Indeed, the lacerating words of the prophets of yore! The words from the pulpit as in the days of old when a land is at a crossroads! Bishop Kukah then went on to give a message of hope and words of encouragement to his congregation and the mourners around the country. Before then he made us to know how the world felt about the death of Nnadi. He said after passing information to a staffer of Aid to the Church in need, Maria Lozano, she sent him the message that when she asked the world to light candle for Michael on the day of his burial, 2436 persons from Afghanistan, Pakistan, United States of America, Mexico, Venezuela, Colombia, Madagascar, South Africa, Congo, Mali, Spain, Turkey and south Africa responded. Germany alone had a total of 3,305 persons in a matter of hours! “Nigeria needs to pause for a moment and think. No one more than the President of Nigeria, Major-General Muhammad Buhari who was voted for in 2015 on the grounds of his own promises to rout Boko Haram and place the country on an even keel….” Muslim scholars, traditional rulers and intellectuals, the bishop said, “have continued to cry out helplessly, asking their religion and region to be freed from this chokehold…”

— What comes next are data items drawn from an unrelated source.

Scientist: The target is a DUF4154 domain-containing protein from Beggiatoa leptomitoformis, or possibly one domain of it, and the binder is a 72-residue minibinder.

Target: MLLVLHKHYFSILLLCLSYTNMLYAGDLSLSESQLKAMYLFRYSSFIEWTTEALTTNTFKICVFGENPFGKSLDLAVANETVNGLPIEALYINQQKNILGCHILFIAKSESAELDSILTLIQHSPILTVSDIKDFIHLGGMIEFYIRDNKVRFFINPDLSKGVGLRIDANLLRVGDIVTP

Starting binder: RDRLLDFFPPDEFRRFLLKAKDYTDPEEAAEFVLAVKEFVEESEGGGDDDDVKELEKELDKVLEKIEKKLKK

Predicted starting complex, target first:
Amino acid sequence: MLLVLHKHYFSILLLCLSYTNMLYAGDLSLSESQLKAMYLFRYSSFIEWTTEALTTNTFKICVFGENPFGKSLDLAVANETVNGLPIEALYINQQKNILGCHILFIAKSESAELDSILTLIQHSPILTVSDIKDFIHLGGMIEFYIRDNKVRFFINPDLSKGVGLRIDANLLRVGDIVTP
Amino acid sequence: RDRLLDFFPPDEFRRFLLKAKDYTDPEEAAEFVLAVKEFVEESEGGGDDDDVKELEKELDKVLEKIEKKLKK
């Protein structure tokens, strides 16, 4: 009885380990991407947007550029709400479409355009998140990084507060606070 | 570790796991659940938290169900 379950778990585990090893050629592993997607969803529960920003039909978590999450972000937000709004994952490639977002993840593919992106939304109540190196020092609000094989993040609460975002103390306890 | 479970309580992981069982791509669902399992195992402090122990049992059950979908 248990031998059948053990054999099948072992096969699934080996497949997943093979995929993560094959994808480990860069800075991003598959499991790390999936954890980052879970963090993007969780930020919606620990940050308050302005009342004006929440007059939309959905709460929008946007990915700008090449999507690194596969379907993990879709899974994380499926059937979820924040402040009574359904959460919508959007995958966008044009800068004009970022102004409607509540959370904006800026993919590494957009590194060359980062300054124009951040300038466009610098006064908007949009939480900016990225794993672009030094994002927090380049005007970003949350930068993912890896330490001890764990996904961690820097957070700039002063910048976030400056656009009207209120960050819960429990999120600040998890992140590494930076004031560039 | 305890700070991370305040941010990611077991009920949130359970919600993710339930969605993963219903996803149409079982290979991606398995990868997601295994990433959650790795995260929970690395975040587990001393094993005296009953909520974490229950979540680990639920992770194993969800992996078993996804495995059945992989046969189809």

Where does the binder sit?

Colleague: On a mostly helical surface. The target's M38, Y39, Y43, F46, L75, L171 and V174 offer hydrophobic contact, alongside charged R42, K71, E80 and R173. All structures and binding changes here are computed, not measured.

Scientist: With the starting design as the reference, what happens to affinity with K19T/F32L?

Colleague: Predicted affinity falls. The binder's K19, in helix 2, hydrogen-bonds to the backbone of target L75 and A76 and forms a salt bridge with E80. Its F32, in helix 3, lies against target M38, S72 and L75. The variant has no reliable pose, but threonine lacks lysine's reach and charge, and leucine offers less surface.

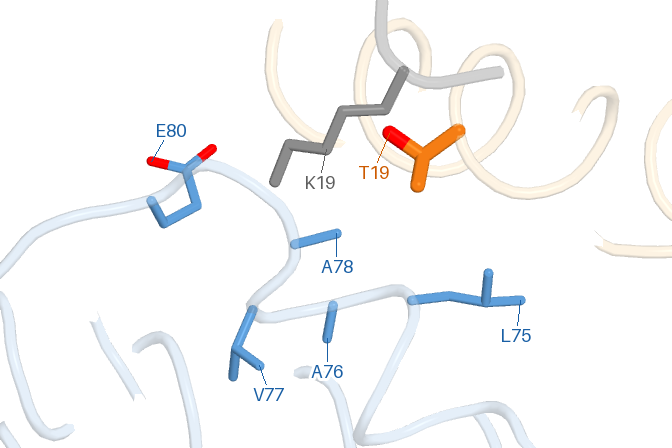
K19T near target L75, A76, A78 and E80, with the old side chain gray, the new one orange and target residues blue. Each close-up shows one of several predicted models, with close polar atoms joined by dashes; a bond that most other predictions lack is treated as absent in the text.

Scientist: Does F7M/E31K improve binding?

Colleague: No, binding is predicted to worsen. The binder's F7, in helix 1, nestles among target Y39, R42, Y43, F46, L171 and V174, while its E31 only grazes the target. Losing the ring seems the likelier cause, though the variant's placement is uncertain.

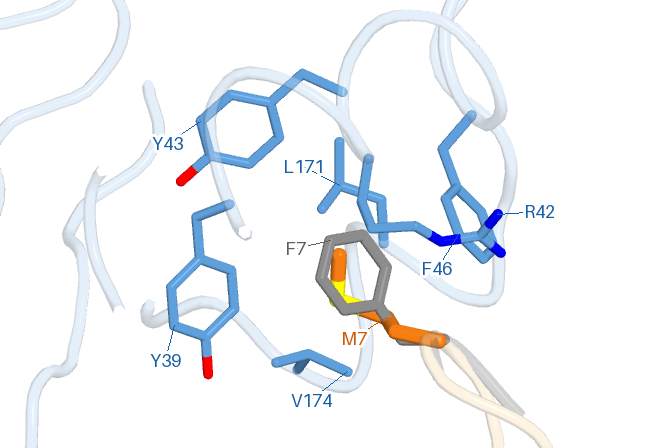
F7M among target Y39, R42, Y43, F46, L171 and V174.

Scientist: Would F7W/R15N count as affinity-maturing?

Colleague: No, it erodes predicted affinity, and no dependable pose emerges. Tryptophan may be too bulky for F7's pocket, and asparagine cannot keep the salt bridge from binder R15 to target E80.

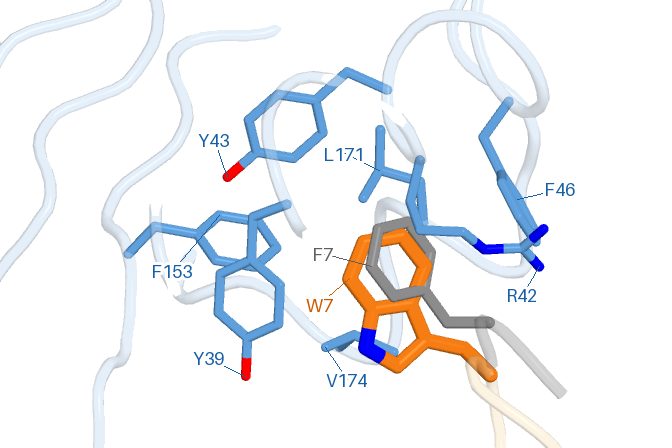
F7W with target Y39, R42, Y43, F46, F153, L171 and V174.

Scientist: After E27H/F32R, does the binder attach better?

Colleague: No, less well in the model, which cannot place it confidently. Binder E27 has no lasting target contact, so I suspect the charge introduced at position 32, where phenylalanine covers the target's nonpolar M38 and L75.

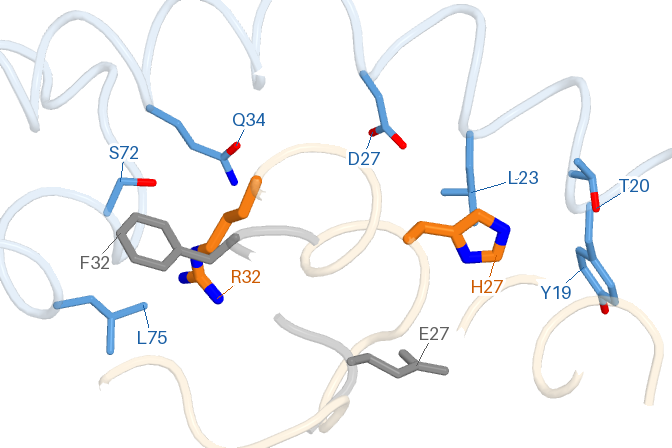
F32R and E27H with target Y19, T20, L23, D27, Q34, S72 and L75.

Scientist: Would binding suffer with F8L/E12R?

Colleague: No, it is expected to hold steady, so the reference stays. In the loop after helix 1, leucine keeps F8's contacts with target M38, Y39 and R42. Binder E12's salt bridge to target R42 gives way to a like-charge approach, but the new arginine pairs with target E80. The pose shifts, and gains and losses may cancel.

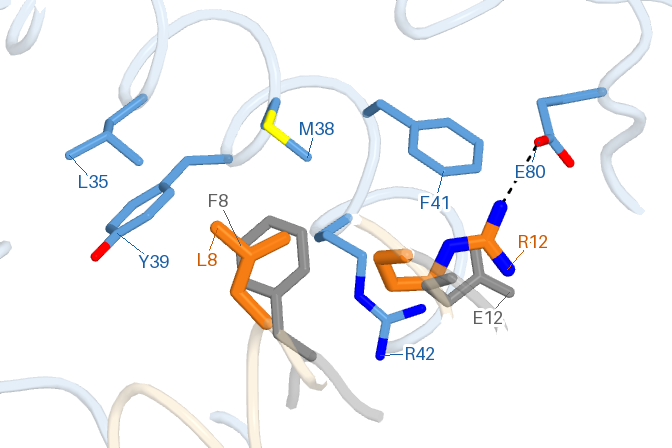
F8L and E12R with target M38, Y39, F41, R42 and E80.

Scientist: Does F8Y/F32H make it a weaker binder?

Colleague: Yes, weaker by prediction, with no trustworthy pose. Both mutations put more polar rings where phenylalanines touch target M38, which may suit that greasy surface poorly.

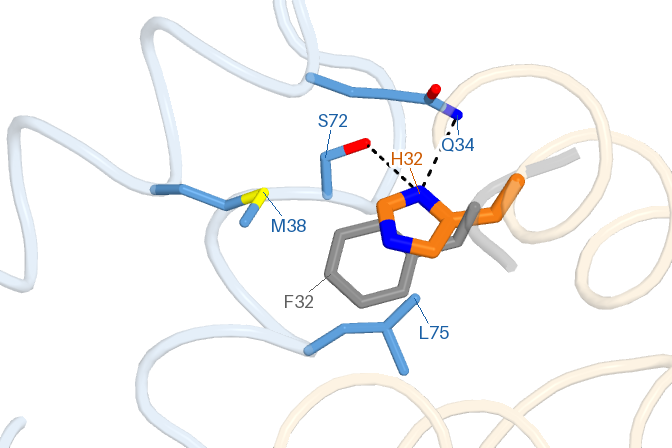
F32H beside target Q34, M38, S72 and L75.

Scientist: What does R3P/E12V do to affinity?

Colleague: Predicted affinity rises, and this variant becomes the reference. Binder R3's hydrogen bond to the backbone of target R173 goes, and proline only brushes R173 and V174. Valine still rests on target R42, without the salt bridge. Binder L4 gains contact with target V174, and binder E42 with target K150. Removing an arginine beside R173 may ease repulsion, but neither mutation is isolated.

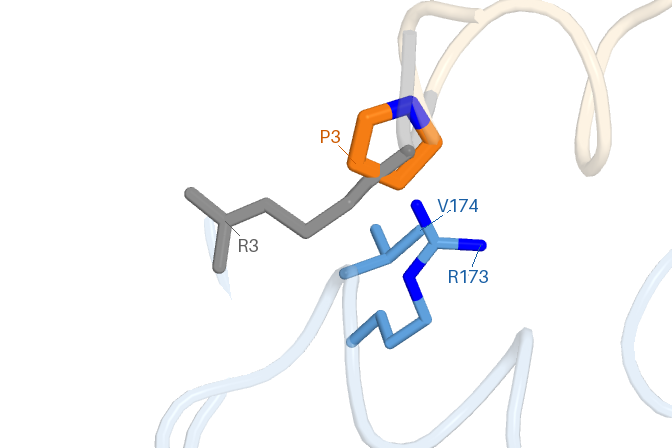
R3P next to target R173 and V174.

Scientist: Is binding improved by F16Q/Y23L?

Kukah’s admonition is that Christians are to use moral weapons only to defend their faith. “We must become more robust in presenting the values of Christianity, especially our message of love and non-violence to a violent society. Among the wolves of the world, we must become more politically alert, wise as the serpent and humble as the dove…There is hope, my dear friends. Are we angry? Yes, we are. Are we sad? Of course, we are. Do we feel betrayed? You bet. Do we know what to do? Definitely…But what would Christ have us do? The only way he has pointed out to us is the non-violent way. It is the road less travelled, but the only way…trials of every sort come our way, but we are not discouraged.” These are words of a mature and patriotic human being to douse tension in the land and heal wounds.